The media has entered a golden age of “fact checking” its political opponents while operating in a fact-free environment of smears and lies.
While the media is quite enthusiastic about fact-checking political opponents and demanding that they be banned from the marketplace of ideas via social media censorship, it rarely bothers fact-checking the clickbait smears that its own side spreads.
Case in point, “Republicans Confirm Lifetime Federal Judge Opposed To Fertility Treatments” Huffington Post
Subheader: Sarah Pitlyk has claimed that IVF and surrogacy have “grave effects on society” and lead to “diminished respect for motherhood.”
Really? Opposed to IVF? No.
Jennifer Bendery at the Huffington Post falsely claims that Judge Pitlyk is opposed to fertility treatments. Pitlyk did file an amicus brief for the Thomas More Society in a surrogacy case.
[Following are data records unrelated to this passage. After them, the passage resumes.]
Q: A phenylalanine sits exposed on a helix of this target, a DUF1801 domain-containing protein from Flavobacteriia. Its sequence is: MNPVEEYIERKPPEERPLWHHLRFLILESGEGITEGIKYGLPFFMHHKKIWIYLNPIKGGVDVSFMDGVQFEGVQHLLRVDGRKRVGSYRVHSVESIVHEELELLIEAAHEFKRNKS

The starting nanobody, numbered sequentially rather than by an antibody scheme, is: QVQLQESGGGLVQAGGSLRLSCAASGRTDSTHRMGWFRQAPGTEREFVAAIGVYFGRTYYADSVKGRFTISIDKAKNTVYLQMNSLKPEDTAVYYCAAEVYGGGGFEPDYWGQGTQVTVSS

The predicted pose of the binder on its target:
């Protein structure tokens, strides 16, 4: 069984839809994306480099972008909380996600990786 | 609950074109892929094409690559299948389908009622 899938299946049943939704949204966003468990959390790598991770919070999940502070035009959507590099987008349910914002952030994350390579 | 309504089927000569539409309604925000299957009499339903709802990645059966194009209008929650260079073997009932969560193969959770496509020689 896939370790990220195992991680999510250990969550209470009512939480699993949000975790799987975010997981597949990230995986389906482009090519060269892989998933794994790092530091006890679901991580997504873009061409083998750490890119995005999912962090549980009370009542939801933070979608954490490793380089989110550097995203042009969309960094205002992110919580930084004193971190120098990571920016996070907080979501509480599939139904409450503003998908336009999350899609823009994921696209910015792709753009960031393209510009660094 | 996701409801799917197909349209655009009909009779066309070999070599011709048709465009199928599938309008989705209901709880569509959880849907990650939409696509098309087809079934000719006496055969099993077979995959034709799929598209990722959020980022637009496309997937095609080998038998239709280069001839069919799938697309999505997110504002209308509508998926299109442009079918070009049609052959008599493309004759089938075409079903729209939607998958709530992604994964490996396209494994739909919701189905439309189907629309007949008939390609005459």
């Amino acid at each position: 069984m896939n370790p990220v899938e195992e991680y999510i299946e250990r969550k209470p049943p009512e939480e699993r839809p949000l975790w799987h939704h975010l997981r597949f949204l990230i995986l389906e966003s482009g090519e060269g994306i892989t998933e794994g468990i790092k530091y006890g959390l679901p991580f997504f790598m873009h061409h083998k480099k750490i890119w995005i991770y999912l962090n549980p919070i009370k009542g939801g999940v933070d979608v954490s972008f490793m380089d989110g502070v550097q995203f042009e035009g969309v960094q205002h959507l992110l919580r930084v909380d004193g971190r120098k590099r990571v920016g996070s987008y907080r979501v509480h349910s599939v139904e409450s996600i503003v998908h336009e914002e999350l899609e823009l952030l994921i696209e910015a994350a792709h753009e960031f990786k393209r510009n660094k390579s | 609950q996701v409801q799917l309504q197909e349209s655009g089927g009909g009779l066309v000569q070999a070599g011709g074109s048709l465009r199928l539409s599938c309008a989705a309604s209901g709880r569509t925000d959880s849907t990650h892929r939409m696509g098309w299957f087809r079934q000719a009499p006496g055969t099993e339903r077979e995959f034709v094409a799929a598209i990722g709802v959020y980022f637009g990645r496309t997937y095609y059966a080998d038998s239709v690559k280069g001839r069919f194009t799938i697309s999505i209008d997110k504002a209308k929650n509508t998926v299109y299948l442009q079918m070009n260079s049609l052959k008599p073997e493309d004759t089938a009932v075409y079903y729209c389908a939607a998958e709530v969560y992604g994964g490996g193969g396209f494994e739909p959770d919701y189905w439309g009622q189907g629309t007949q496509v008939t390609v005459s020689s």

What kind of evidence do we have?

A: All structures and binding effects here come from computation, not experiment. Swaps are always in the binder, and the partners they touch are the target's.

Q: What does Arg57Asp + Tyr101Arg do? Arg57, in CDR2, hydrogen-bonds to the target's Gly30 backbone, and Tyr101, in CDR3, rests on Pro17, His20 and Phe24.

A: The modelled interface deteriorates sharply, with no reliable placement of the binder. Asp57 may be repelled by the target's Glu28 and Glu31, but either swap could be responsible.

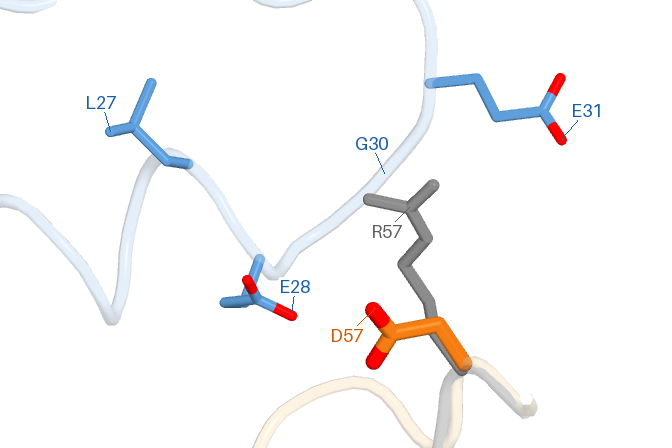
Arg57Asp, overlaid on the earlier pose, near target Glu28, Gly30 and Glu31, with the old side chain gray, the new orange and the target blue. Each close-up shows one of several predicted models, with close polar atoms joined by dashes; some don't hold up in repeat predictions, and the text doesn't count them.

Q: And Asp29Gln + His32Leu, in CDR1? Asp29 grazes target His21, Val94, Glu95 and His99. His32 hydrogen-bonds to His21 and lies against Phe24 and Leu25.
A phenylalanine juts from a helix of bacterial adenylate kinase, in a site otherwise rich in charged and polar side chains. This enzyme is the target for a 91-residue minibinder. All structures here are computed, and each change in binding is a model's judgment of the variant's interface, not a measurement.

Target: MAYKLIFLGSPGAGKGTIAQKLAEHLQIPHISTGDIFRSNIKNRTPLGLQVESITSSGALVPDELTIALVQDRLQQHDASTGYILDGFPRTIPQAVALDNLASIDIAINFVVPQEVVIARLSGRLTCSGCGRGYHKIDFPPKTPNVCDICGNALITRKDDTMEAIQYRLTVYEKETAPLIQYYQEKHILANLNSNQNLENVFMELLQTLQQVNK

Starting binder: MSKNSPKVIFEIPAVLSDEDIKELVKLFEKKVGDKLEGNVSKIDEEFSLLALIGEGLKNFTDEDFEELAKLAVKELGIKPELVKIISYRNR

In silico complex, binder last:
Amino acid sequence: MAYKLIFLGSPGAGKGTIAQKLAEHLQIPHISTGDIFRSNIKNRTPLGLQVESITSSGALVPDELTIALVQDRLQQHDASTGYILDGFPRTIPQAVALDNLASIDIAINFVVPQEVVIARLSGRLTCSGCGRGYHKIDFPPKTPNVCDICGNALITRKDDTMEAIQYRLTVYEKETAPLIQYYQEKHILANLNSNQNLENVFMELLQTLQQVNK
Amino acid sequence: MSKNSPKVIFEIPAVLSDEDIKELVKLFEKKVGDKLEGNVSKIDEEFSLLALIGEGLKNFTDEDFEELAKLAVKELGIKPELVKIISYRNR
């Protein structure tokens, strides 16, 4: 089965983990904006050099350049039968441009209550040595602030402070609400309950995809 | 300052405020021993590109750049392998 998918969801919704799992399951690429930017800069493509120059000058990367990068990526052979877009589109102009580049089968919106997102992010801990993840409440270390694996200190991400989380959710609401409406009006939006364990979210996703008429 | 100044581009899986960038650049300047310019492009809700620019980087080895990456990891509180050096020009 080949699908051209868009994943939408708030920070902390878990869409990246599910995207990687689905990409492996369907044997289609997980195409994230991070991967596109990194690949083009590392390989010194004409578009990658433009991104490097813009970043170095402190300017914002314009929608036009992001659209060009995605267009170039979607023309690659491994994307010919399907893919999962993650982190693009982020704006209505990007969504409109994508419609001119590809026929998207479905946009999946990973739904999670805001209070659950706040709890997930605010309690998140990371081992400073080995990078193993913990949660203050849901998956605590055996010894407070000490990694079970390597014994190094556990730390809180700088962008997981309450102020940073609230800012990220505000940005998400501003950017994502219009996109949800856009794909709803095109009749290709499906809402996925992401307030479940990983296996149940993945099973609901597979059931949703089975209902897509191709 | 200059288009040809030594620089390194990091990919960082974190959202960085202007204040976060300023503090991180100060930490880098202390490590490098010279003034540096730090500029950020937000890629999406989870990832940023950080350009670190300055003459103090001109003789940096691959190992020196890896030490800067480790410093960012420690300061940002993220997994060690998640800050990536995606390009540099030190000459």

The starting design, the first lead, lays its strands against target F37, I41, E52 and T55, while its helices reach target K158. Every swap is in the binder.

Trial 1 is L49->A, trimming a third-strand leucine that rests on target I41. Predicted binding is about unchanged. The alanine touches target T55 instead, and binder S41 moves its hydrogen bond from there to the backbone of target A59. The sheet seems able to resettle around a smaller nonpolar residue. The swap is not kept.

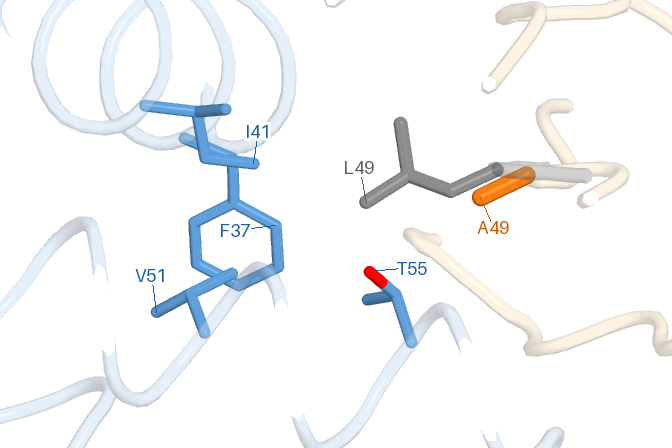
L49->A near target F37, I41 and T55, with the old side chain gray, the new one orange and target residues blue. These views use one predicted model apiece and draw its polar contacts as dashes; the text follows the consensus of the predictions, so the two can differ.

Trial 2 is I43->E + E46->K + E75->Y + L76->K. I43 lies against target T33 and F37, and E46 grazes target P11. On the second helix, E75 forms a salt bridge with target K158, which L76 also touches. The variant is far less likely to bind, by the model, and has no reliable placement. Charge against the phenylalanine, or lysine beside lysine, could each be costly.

That’s a complicated issue, and one that goes well beyond fertility treatments.
“Pitlyk, who is special counsel to the Thomas More Society, a conservative, anti-abortion law firm based in Chicago, argued in a 2017 amicus brief that in vitro fertilization, or IVF, and surrogacy lead to “diminished respect for motherhood and the unique mother-child bond; exploitation of women; commodification of gestation and of children themselves; and weakening of appropriate social mores against eugenic abortion,” Bendery claims.
That’s a decided distortion.
The brief is not critical of IVF. It points out that surrogates take on greater risk of complications because of IVF because it’s defending the rights of a surrogate.
Bendery never gets around to mentioning what the actual case in question was about. That would risk informing readers and providing context.
“M.C.” is Melissa Cook, a 47-year-old surrogate who made national news last year when she went public with her feud with C.M., the biological father of the children she bore, whose name is Chester Moore Jr. Cook was pregnant with triplets following a round of invitro treatment in which doctors implanted into her womb three embryos created with Moore’s sperm and donor eggs from a 20-year-old woman. After all three embryos survived, Moore demanded Cook abort one of the babies pursuant to the terms of the surrogacy contract.
Cook refused, declaring “I am pro-life and I’m not having an abortion.” And she didn’t. But she also wanted to ensure the “extra” baby didn’t go to Moore and that before Moore obtained custody of any of the babies, the government would ensure he was a fit father. Accordingly, Cook filed suit challenging the constitutionality of California’s surrogacy laws, arguing the statutes violate her and the then-unborn babies’ federal due process and equal protection rights.
Again, a complicated and challenging case dishonestly reduced and then distorted into an attack on IVF.
And no fact-checking, no bans of this clickbait garbage from the social media walled garden will take place, but the media will go on lecturing us about the importance of facts even as it lies, smears and distorts for political gain.